Problem requirements
Scan the entries for the string "complex" and give the number of lines that have it, nothing further.

:: Data

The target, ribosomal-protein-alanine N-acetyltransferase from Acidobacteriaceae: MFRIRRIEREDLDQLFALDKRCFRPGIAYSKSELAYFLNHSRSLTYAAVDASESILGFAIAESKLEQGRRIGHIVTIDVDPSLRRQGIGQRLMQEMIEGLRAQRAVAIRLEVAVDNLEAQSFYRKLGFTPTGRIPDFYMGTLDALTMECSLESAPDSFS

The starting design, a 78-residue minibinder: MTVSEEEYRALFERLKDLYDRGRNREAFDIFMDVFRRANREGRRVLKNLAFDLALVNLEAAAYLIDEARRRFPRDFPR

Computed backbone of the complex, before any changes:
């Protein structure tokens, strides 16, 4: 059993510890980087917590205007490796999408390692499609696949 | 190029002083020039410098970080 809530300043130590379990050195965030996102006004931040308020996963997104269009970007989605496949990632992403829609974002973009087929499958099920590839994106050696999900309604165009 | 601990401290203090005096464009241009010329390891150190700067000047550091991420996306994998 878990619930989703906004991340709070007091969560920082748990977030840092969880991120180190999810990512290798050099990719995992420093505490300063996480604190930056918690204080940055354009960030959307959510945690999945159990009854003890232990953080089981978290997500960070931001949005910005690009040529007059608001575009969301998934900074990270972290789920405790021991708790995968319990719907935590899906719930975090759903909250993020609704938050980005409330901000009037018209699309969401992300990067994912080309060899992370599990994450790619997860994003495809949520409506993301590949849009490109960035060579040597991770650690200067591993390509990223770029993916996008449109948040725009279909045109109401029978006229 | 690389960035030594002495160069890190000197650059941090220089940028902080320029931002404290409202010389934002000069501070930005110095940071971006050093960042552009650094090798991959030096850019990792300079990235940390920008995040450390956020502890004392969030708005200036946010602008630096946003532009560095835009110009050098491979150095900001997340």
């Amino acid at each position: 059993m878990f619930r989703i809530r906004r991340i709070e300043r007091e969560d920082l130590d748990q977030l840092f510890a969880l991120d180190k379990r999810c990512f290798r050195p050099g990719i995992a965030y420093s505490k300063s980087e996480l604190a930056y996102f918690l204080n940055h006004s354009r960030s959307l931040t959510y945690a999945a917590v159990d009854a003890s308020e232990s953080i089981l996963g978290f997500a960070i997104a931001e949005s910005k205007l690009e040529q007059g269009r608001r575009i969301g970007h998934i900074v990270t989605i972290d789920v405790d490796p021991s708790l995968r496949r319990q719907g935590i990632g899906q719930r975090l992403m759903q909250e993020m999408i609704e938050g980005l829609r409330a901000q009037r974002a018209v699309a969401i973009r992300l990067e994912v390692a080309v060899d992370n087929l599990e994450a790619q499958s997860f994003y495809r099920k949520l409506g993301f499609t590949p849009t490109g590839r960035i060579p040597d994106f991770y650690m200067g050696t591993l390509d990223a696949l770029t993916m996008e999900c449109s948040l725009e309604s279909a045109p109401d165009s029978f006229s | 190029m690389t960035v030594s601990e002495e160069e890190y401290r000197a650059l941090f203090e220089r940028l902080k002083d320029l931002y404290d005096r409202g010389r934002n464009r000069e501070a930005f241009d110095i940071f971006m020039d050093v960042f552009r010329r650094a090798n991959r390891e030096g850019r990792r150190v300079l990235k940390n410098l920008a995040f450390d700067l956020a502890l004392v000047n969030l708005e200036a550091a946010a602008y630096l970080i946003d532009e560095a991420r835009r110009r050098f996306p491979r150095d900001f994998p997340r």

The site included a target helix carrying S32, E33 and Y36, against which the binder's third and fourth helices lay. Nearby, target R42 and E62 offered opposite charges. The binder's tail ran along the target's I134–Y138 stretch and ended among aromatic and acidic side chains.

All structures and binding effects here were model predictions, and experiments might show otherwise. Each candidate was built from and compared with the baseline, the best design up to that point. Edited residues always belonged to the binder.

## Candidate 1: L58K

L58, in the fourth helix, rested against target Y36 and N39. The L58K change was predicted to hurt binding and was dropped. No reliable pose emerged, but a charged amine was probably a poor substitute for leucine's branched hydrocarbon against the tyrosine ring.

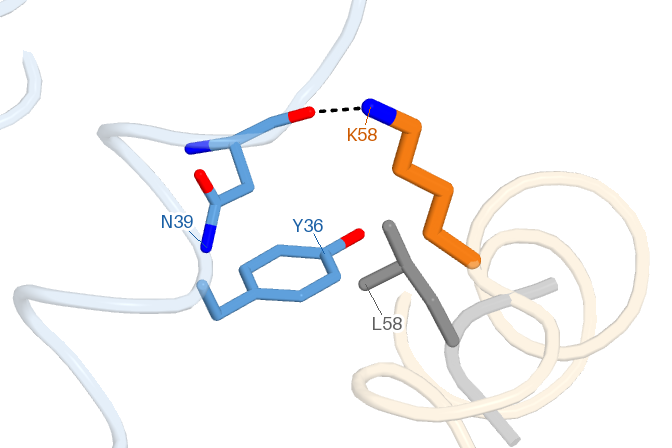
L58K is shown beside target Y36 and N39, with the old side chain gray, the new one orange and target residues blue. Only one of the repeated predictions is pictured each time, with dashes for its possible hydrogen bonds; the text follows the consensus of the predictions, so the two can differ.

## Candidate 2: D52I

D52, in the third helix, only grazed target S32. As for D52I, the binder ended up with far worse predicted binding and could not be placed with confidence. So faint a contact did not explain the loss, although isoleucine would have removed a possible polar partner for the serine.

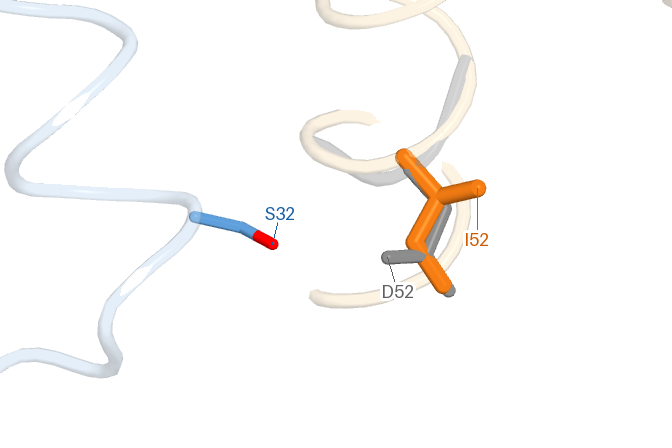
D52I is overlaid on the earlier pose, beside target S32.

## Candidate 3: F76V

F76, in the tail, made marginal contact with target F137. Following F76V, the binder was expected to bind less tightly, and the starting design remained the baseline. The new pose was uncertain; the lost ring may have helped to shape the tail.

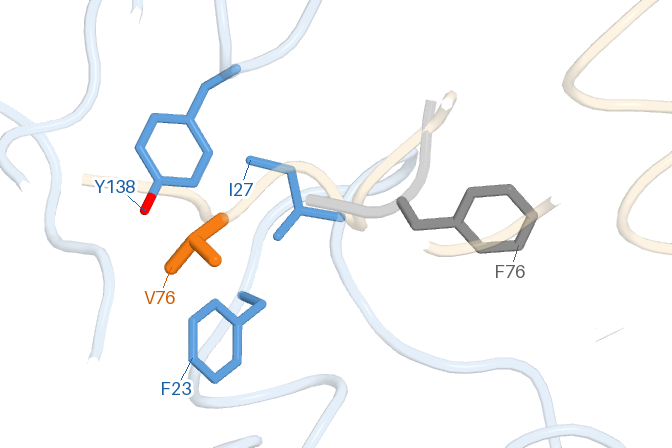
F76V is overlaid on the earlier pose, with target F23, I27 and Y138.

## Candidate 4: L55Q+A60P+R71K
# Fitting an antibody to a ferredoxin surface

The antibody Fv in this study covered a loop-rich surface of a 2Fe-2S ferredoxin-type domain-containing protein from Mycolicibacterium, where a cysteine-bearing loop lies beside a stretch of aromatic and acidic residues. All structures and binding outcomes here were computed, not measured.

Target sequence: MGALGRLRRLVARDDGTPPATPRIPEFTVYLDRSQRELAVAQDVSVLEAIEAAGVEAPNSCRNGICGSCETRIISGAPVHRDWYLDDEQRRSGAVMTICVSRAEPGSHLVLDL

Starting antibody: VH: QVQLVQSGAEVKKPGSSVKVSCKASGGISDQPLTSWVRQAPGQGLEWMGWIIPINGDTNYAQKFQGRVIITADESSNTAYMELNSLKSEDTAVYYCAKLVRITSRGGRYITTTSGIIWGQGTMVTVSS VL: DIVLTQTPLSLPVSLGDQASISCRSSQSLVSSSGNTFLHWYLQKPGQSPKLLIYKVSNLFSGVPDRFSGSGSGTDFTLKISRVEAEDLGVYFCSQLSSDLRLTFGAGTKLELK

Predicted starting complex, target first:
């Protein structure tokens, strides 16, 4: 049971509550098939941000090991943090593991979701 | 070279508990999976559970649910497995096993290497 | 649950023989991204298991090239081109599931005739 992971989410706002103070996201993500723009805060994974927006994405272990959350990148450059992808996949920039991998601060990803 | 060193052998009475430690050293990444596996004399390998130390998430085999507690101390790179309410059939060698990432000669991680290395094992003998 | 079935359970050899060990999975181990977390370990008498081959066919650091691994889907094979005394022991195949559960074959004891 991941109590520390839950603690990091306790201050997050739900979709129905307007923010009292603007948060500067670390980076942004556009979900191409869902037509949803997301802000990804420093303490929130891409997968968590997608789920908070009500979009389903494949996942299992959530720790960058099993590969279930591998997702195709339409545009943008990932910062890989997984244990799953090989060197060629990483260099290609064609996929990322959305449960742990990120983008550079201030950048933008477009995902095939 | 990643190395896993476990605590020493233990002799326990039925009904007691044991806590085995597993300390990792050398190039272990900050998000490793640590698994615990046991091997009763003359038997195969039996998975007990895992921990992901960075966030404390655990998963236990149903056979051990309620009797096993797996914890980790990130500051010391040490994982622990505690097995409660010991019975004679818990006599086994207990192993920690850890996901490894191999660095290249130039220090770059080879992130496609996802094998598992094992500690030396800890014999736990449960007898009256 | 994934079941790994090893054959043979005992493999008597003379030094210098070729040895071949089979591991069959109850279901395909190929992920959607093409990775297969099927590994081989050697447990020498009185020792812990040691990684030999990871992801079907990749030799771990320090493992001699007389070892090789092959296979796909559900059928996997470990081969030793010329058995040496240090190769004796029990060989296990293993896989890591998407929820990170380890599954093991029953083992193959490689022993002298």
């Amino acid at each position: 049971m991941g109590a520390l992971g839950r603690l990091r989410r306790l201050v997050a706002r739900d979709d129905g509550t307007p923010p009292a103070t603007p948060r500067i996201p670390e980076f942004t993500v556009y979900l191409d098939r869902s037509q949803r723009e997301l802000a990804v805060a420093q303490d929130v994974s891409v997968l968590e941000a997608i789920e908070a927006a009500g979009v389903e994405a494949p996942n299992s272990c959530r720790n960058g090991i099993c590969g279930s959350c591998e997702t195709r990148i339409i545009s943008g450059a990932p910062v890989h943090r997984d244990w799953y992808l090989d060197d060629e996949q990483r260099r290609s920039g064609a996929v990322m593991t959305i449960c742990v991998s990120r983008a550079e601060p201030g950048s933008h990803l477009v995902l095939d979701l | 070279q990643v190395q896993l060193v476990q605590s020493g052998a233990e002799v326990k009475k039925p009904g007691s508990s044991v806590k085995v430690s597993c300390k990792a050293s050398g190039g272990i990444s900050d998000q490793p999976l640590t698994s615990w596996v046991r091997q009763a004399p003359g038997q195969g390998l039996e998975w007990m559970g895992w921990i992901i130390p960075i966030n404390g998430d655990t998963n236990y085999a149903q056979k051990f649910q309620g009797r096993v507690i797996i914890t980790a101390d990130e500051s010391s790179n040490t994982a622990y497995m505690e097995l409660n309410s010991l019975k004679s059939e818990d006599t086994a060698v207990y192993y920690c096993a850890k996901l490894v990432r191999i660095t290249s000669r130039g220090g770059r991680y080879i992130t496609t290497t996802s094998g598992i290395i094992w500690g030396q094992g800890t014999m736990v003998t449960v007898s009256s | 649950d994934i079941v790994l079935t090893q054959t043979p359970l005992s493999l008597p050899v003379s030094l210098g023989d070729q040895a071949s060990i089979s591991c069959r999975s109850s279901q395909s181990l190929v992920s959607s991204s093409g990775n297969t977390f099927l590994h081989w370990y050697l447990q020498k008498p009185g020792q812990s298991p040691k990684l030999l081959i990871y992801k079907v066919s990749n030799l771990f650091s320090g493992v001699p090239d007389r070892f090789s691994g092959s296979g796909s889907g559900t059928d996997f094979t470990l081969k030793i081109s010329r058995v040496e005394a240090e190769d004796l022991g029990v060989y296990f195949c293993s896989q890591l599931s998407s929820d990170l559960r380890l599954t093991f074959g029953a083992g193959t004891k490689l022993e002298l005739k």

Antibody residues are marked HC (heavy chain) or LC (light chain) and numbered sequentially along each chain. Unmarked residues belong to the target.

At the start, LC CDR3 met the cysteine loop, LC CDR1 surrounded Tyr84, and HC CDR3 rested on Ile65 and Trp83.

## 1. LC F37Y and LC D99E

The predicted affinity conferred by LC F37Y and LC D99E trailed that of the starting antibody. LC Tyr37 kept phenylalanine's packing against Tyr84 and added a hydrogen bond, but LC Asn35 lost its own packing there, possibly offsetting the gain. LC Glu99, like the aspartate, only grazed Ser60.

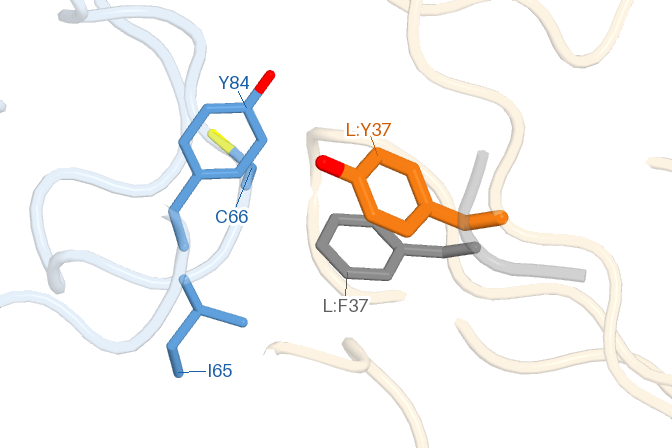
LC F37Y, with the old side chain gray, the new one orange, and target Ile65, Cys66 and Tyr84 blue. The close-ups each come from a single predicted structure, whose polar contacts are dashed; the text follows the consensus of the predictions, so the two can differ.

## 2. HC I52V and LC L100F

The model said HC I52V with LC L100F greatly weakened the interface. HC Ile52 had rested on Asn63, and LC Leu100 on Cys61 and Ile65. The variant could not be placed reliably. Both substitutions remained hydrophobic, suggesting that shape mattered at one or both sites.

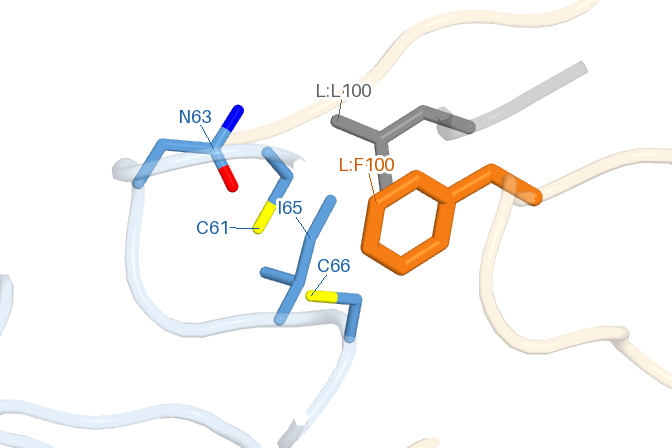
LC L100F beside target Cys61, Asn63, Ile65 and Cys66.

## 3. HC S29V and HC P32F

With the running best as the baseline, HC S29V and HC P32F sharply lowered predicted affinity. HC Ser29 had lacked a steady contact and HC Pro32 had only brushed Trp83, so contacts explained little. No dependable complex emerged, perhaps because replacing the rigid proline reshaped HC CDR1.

::::

Solution below
3